• TASK TO COMPLETE
When you reach the line containing "V103Y with target S22, R23, S26, L47 and L49." in the data below, begin returning lines exactly as written, and stop once the line containing "User: What about V56H?" has been returned.

• ENTRIES PROVIDED

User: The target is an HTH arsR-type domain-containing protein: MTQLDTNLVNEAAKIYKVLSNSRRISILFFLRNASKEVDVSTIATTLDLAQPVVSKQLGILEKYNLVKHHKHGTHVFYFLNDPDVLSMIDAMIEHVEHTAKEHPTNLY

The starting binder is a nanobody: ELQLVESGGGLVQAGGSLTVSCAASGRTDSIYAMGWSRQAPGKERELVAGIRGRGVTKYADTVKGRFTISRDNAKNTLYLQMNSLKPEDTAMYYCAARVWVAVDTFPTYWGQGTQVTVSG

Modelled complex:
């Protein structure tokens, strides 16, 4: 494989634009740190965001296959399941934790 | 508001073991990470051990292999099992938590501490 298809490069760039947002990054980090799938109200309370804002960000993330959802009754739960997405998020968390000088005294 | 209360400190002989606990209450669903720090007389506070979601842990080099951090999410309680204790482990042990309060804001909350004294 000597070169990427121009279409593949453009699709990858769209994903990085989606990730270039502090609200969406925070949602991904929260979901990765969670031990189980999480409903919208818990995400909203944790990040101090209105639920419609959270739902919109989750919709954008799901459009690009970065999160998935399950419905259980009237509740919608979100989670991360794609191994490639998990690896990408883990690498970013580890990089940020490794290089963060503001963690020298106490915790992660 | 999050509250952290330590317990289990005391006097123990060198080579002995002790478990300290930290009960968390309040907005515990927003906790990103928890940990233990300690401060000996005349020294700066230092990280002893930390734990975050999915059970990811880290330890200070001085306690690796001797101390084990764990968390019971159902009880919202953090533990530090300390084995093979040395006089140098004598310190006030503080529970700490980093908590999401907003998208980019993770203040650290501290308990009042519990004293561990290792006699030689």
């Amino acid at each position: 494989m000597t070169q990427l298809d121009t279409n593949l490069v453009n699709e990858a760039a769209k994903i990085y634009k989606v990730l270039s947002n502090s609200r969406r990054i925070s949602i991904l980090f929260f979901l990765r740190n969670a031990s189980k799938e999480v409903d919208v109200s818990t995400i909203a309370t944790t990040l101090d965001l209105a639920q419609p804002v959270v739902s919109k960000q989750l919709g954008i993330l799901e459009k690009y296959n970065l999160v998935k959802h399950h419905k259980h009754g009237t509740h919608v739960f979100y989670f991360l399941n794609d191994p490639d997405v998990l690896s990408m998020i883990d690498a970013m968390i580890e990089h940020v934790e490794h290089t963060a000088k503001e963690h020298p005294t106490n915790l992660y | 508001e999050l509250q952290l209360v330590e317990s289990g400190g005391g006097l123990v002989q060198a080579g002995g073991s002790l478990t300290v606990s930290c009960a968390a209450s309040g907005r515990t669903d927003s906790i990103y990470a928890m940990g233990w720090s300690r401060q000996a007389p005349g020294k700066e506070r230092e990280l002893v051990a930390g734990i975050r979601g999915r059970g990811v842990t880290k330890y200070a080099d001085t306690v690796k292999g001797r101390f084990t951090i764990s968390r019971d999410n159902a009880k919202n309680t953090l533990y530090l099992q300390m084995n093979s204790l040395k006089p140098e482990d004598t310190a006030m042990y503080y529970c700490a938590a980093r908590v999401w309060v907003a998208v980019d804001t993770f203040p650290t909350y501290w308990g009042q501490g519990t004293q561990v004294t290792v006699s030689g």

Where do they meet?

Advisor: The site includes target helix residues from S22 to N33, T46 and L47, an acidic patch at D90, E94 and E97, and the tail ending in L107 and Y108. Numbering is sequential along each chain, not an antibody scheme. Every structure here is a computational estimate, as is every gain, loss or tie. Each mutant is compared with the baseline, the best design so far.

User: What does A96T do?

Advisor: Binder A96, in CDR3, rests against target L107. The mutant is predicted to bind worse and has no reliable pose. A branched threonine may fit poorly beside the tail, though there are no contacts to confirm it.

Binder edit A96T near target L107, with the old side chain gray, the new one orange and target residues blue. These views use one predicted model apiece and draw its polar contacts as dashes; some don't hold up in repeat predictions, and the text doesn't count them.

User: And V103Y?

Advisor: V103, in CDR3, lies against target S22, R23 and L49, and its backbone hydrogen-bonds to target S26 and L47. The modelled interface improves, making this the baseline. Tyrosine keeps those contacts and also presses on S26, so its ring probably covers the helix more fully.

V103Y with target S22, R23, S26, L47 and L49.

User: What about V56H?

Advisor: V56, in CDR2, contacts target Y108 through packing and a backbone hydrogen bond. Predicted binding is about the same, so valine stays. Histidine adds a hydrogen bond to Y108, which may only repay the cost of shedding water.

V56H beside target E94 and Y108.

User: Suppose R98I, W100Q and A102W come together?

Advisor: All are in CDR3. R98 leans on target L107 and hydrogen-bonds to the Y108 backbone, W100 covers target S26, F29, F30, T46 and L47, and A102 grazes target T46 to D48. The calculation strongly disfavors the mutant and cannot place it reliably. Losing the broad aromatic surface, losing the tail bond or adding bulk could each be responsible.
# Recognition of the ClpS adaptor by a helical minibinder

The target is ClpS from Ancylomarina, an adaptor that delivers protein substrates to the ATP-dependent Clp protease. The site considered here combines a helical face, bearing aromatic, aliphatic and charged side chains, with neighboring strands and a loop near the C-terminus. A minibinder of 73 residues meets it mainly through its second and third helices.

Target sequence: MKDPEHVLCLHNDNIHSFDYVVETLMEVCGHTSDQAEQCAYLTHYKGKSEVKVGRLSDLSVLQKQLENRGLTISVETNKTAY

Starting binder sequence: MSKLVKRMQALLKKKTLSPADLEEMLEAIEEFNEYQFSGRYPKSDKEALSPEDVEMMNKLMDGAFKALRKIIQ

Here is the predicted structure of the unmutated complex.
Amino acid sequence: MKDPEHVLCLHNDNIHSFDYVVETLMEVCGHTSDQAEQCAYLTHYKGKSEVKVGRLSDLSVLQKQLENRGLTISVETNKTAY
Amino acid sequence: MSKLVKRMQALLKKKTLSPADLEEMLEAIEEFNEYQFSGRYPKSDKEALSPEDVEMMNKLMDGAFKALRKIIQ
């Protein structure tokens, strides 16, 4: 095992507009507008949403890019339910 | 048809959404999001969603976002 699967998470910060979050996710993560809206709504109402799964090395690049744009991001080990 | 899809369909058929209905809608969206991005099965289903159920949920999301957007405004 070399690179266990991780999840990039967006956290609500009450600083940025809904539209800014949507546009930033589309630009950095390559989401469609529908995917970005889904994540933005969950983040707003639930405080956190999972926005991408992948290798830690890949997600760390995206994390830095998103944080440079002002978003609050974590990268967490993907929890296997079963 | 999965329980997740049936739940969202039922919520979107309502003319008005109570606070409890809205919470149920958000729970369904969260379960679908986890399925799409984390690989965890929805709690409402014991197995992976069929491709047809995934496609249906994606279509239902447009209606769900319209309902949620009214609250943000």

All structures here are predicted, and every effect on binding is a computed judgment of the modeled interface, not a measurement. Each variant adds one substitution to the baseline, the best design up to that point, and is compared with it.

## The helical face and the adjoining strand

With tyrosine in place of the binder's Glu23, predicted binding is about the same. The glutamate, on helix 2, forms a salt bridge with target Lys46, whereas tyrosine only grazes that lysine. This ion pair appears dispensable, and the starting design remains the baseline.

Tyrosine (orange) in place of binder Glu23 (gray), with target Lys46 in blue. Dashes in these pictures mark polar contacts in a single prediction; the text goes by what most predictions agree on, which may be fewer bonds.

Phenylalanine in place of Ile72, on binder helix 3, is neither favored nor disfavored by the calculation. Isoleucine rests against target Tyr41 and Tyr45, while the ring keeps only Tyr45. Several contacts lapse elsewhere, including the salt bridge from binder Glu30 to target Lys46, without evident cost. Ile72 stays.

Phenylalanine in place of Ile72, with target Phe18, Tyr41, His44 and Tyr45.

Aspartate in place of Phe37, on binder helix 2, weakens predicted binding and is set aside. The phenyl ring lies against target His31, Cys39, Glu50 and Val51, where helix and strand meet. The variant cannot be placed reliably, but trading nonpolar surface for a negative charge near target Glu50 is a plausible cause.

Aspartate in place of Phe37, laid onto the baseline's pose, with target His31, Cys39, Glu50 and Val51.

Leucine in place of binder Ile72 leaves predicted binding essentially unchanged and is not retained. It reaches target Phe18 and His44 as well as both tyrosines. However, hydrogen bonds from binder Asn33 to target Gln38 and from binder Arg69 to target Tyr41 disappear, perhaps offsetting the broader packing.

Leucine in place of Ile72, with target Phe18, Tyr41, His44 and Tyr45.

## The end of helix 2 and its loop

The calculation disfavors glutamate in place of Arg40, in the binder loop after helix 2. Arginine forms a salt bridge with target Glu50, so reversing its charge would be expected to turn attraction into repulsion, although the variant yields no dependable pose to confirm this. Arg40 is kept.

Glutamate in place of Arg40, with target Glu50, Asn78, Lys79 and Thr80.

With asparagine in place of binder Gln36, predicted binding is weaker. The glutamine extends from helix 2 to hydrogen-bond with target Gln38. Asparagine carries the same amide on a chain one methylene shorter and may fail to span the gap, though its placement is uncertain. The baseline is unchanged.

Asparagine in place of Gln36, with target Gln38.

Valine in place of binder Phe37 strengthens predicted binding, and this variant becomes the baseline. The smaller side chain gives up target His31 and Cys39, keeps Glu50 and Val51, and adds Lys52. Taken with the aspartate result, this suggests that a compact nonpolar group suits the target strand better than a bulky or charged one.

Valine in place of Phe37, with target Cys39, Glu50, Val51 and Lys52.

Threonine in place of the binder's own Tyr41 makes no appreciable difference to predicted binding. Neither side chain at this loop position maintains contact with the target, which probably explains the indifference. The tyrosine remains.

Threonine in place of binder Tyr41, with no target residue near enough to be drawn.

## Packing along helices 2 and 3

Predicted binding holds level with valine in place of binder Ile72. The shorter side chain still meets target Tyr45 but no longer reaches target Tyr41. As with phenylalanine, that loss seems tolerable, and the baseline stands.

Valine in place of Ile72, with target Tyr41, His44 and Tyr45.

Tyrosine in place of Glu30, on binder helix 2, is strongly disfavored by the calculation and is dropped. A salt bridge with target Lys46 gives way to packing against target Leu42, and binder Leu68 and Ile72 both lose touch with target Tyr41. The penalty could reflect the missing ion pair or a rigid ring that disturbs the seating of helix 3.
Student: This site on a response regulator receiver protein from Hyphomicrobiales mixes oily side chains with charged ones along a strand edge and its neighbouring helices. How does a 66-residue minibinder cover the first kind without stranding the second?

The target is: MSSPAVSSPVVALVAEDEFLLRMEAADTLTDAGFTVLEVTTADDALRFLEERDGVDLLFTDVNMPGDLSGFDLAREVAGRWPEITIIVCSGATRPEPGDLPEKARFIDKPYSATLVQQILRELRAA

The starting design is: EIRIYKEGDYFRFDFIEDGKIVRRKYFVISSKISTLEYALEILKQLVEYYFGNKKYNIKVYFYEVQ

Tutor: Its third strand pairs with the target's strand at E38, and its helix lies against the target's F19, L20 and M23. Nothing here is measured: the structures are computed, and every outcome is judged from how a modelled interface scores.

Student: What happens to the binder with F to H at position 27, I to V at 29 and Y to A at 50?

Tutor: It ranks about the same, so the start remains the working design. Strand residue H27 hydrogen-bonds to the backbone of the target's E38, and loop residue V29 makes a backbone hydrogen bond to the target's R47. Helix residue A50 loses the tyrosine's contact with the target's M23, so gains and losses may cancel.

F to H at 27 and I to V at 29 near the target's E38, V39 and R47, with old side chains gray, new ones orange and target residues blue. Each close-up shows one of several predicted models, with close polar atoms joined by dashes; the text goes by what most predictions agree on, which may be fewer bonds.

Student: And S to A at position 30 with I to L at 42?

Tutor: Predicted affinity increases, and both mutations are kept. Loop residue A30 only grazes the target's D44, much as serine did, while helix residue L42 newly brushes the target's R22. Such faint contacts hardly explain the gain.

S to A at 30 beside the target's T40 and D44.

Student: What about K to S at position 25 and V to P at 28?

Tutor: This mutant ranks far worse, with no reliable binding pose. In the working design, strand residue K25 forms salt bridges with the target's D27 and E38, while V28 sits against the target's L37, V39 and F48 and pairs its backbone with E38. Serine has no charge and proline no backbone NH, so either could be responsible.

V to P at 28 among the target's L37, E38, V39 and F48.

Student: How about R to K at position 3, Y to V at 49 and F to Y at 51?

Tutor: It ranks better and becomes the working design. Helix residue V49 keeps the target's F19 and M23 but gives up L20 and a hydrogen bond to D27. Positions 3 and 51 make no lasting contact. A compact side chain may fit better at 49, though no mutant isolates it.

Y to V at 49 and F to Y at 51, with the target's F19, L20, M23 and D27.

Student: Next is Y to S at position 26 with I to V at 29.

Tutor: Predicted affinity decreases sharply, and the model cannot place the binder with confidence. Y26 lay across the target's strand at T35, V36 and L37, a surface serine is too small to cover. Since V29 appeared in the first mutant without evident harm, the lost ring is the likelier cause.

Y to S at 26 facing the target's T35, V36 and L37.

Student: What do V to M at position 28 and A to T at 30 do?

• SOLUTION TO THIS EXERCISE
V103Y with target S22, R23, S26, L47 and L49.

User: What about V56H?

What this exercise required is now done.